Photo Credit: Experimental “slash-bundler”, designed by Forest Concepts, is designed to increase slash density to make for easier handling and transport. It might serve as an alternative to a chipper, though costs/benefits and applications need additional testing. Photo by Nick Goulette

Improving the economics of treating fuels to protect communities from wildfire is a daunting task. The National Fire Plan of 2001 marked our first nation-wide attempt at tackling this issue. On a state-by-state and community-by-community basis, folks have been grappling with reducing the costs and increasing the benefits of fuels treatments for even longer. The Cohesive Strategy reinforces this imperative. At their June meeting, members of the Fire Adapted Communities Learning Network discussed the merit of starting up a Community of Practice (CoP) to share learning across communities and organizations from around the country who have been grappling with improving the economics of fuel treatments.

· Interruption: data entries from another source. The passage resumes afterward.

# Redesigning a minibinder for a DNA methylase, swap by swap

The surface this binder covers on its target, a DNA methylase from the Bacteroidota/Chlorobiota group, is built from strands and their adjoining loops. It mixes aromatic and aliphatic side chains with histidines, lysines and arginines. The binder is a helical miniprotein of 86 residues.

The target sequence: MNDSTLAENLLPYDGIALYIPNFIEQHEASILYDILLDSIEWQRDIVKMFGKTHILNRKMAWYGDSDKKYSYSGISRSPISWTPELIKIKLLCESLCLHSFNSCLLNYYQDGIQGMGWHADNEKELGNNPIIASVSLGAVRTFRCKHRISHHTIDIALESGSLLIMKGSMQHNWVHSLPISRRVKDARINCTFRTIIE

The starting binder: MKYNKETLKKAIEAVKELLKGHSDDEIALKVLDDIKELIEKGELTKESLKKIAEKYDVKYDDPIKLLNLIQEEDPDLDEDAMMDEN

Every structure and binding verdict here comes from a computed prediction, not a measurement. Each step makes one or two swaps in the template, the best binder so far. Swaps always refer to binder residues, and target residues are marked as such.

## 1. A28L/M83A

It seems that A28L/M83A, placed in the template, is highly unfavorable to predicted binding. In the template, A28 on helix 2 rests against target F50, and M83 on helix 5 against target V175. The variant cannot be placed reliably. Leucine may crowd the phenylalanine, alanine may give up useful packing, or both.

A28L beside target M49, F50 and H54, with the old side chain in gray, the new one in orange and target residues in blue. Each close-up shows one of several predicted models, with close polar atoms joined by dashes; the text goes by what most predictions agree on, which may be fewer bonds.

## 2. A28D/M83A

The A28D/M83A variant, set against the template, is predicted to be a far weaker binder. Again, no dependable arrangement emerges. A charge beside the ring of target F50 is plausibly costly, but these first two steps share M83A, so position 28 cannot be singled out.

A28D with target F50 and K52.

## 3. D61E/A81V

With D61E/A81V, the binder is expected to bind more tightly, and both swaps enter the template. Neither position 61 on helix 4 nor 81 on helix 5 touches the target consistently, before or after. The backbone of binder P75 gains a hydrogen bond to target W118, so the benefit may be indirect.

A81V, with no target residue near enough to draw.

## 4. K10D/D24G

Fuel treatment economics encompasses the following choices and cost centers to consider: 1) the implementation methods associated with manually or mechanically thinning fuels, 2) disposal of those fuels (chipping, burning, utilization) and 3) the biomass utilization options, if any. Fuel treatment economics, be they for defensible space or broader community protection-focused fuel treatments on the landscape, vary widely across the nation, and even within states and regions. Based upon the types of vegetation present, the steepness of slopes, the proximity to wood utilization markets, disposal centers or population centers, the availability of a qualified workforce, and the landownership patterns and landowner motivation, treatment costs and economic benefits can run in the black, or deep into the red. And then there is always the matter of who pays.

There are a number of prior and ongoing efforts supported by the federal land management agencies, by state forestry and natural resource agencies, and by myriad NGOs and collaborative groups, several worth noting. The USDA Forest Service’s former Economic Action Program, Woody Biomass Utilization Grants, and successor programs such as the Wood Innovation Grants have variously made grants available for innovations and new capacity in biomass harvesting and utilization. The Biomass Crop Assistance Program supports continued delivery of forest biomass to qualifying facilities, including energy production and pellet plants. The US Department of Energy has also made grants in support of biomass utilization. Most recently, the Forest Service has begun investing in Statewide Wood Energy Teams and Wood Action Teams to make more ground on market development. Some states have also created grant programs and financial incentives. These efforts, on top of private sector and community-level innovations and best practices, have modestly improved the outlook in many places and offers hope for the future.

Despite all this investment, treatment costs and lack of local biomass utilization markets persist as widespread and intractable problems for communities across the nation. Achieving economies of scale, both for treatment and utilization, remains a challenge for different reasons in different places. Woody biomass, even where it exists in high density, is costly to cut, collect and transport. At the same time, the imperative remains to work on improving the foundational economics of reducing fuel levels to build and maintain fire adapted communities.

I recently had the opportunity to participate in a public field tour for the “Waste to Wisdom” project, a cooperative research effort of Humboldt State University, Oregon State University and several private sector partners. They are investigating a wide range of state-of-the-art and time-tested methods for biomass harvest, conversion and utilization.

Having worked in this sector for over a decade, I was hoping to learn of breakthroughs to bring back and share within the FAC Net and beyond. Alas, I was further struck by the ongoing challenges. It looks like there will be no panacea on the horizon. This should motivate all of us to participate in or follow the work of your Statewide Wood Energy and Action Teams, look out for Waste to Wisdom and other R &D findings, and keep making good on state and federal grants. And we should all continue sharing what we’re learning as we experiment and innovate at home.